Like the Communications, Opportunity, Promotion, and Enhancement Act of 2006 or COPE. It sounds like it could be a really good deal for some Public, Educational and Government (PEG) access centers and the communities in which they serve. The bill says local government will get a 5% fee from the national franchise plus a 1% fee to go directly to PEG. There are indeed towns that don’t get a full 5% and there are indeed PEG operations that receive no grants or pass-throughs, and certain state legislation recently passed has taken a bite out of those that do. But, and it’s a big but, that 5% will not be a full 5% once all the exclusions are included.

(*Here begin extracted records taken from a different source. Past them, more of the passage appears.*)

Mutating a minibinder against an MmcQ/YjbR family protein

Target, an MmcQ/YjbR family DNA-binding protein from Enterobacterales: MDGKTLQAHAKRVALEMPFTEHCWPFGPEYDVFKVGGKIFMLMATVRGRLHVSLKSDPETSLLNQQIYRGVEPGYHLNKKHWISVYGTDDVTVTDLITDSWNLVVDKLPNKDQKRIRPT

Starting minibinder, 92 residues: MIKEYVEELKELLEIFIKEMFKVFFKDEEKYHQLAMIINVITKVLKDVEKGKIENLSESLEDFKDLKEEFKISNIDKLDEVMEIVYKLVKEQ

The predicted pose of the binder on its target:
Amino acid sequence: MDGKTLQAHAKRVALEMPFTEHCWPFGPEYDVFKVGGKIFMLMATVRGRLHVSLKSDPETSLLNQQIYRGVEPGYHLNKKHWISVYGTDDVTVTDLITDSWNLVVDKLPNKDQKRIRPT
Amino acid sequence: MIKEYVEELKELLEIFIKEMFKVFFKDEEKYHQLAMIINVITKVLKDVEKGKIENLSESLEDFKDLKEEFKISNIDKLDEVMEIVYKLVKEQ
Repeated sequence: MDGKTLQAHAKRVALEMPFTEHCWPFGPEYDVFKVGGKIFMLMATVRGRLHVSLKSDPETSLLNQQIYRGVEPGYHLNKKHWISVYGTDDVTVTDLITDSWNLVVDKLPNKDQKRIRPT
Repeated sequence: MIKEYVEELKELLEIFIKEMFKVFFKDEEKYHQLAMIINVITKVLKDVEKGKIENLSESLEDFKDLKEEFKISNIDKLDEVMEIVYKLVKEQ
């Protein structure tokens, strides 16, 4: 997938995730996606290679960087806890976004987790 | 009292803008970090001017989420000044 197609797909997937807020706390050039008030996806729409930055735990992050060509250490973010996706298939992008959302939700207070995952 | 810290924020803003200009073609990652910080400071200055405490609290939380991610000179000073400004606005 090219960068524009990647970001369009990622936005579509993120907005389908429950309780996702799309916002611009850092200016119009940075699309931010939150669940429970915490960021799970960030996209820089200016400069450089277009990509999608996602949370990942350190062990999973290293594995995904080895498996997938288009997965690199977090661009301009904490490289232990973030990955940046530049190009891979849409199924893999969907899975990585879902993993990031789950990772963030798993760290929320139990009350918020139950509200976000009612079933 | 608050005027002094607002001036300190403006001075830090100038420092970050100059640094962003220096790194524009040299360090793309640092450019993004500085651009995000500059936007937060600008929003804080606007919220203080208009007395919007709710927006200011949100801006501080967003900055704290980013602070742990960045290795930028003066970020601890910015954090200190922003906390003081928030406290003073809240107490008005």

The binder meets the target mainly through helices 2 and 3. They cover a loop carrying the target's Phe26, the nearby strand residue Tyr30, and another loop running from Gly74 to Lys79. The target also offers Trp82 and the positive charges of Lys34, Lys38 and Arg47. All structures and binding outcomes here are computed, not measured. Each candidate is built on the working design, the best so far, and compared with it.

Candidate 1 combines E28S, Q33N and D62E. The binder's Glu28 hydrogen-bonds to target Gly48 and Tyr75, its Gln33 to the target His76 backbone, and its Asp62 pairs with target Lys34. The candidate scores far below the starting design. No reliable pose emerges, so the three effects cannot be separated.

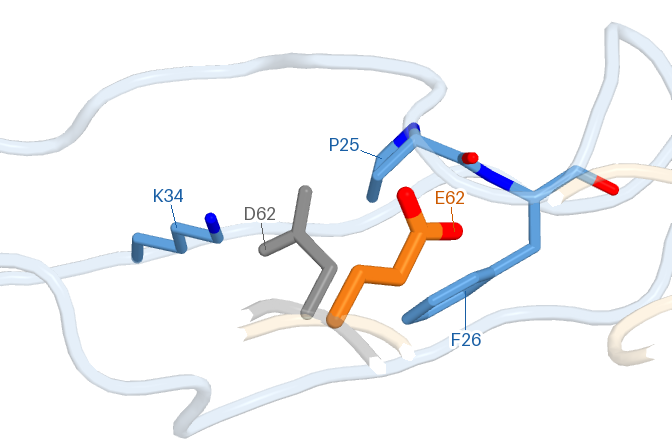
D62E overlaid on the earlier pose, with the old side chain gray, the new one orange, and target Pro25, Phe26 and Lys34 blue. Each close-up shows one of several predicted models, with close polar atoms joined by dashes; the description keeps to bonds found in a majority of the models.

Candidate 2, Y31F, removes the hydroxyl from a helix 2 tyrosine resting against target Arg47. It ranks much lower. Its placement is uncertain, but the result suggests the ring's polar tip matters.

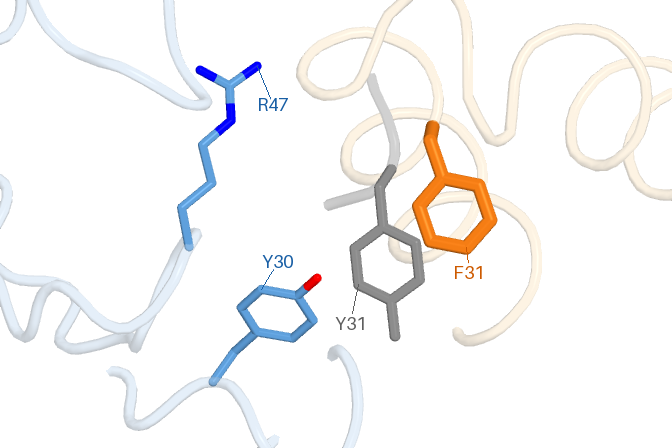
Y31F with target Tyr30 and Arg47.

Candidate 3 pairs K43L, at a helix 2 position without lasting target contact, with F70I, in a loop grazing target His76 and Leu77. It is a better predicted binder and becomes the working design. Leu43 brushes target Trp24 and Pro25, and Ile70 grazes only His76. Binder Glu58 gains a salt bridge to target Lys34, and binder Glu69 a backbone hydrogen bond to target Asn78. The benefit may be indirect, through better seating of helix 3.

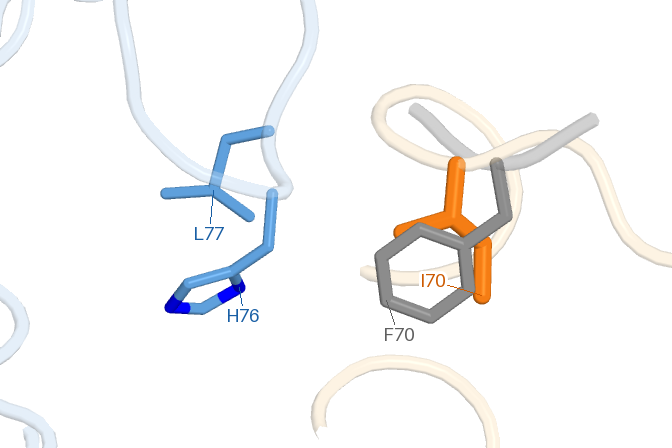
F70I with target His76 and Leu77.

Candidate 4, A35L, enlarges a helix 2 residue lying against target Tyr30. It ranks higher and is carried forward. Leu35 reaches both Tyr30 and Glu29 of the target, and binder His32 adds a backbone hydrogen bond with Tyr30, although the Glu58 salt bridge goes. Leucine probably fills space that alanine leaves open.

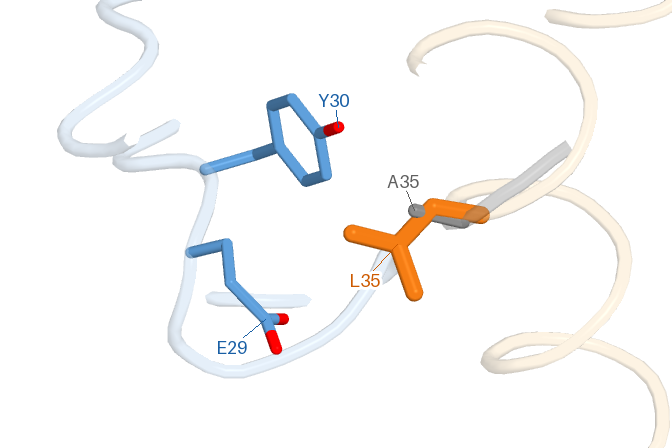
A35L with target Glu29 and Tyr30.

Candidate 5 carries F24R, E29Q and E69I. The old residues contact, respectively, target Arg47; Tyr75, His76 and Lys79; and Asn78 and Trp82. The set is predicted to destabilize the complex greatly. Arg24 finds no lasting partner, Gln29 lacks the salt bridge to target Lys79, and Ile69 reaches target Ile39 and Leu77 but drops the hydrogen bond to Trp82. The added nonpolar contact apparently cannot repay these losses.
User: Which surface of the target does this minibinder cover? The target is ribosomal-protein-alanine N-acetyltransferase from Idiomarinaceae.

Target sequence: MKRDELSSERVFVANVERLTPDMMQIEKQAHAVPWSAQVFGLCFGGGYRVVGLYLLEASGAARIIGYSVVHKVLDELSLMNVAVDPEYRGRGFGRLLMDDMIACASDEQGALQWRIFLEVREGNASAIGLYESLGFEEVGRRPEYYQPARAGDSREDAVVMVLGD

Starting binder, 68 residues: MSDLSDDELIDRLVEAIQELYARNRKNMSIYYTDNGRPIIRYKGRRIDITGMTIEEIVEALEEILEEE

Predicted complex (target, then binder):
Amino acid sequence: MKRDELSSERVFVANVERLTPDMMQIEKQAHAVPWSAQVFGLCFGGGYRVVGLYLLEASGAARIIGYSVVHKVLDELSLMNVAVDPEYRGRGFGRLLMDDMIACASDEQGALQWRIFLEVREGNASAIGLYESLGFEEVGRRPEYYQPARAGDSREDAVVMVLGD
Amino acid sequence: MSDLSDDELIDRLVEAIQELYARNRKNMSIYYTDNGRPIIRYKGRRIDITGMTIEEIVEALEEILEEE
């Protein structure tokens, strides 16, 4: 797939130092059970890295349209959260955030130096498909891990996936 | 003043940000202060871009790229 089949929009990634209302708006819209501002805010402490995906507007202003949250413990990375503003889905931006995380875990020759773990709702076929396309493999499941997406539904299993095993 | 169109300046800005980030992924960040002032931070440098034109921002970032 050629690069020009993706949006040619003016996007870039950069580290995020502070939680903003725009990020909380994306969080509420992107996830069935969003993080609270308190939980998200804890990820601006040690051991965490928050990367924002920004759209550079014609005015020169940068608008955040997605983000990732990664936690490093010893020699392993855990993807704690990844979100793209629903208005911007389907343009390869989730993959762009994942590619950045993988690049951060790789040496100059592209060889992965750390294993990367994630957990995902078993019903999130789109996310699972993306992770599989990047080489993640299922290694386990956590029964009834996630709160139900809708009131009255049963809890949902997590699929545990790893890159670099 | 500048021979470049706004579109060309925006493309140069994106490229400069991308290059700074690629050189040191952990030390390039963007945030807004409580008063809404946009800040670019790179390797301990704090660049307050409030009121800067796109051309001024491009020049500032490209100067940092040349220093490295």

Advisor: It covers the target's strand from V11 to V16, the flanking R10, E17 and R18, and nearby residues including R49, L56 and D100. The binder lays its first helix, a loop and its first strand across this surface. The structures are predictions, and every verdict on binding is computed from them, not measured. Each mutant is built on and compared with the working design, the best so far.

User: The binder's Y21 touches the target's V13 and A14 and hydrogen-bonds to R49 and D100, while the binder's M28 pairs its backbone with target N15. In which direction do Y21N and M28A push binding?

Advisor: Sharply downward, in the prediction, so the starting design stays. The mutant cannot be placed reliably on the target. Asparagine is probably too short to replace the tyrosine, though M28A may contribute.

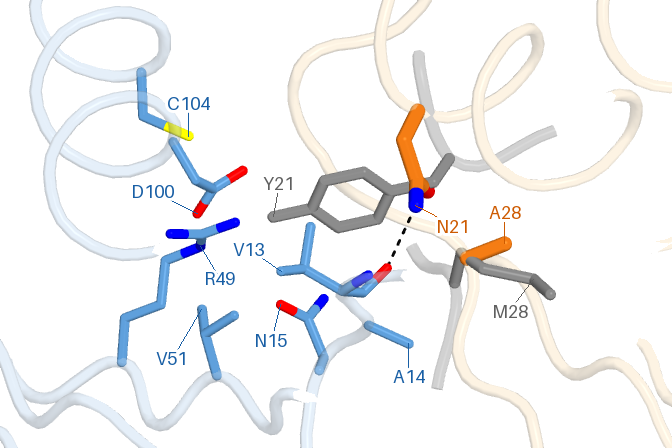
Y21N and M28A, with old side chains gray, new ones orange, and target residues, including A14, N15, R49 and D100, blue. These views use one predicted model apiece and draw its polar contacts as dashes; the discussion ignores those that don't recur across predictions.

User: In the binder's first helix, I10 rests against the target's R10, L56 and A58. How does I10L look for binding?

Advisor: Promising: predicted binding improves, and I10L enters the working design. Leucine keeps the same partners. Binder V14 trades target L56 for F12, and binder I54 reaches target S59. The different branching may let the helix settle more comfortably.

Like On-Demand for instance, a rapidly growing revenue stream for the cable ops.
Looming in this discussion is the matter of bundled services. If the cable operator provides caller i.d. through your television set can he claim that the money he charges for caller i.d. be deducted from the money he charges for video delivery and thereby instead of it being 5% of $50 per month, it is now 5% of $42 a month because he charges $8 for caller i.d.? Remember anything having to do with telephony is not a video service and therefore not subject to the 5%.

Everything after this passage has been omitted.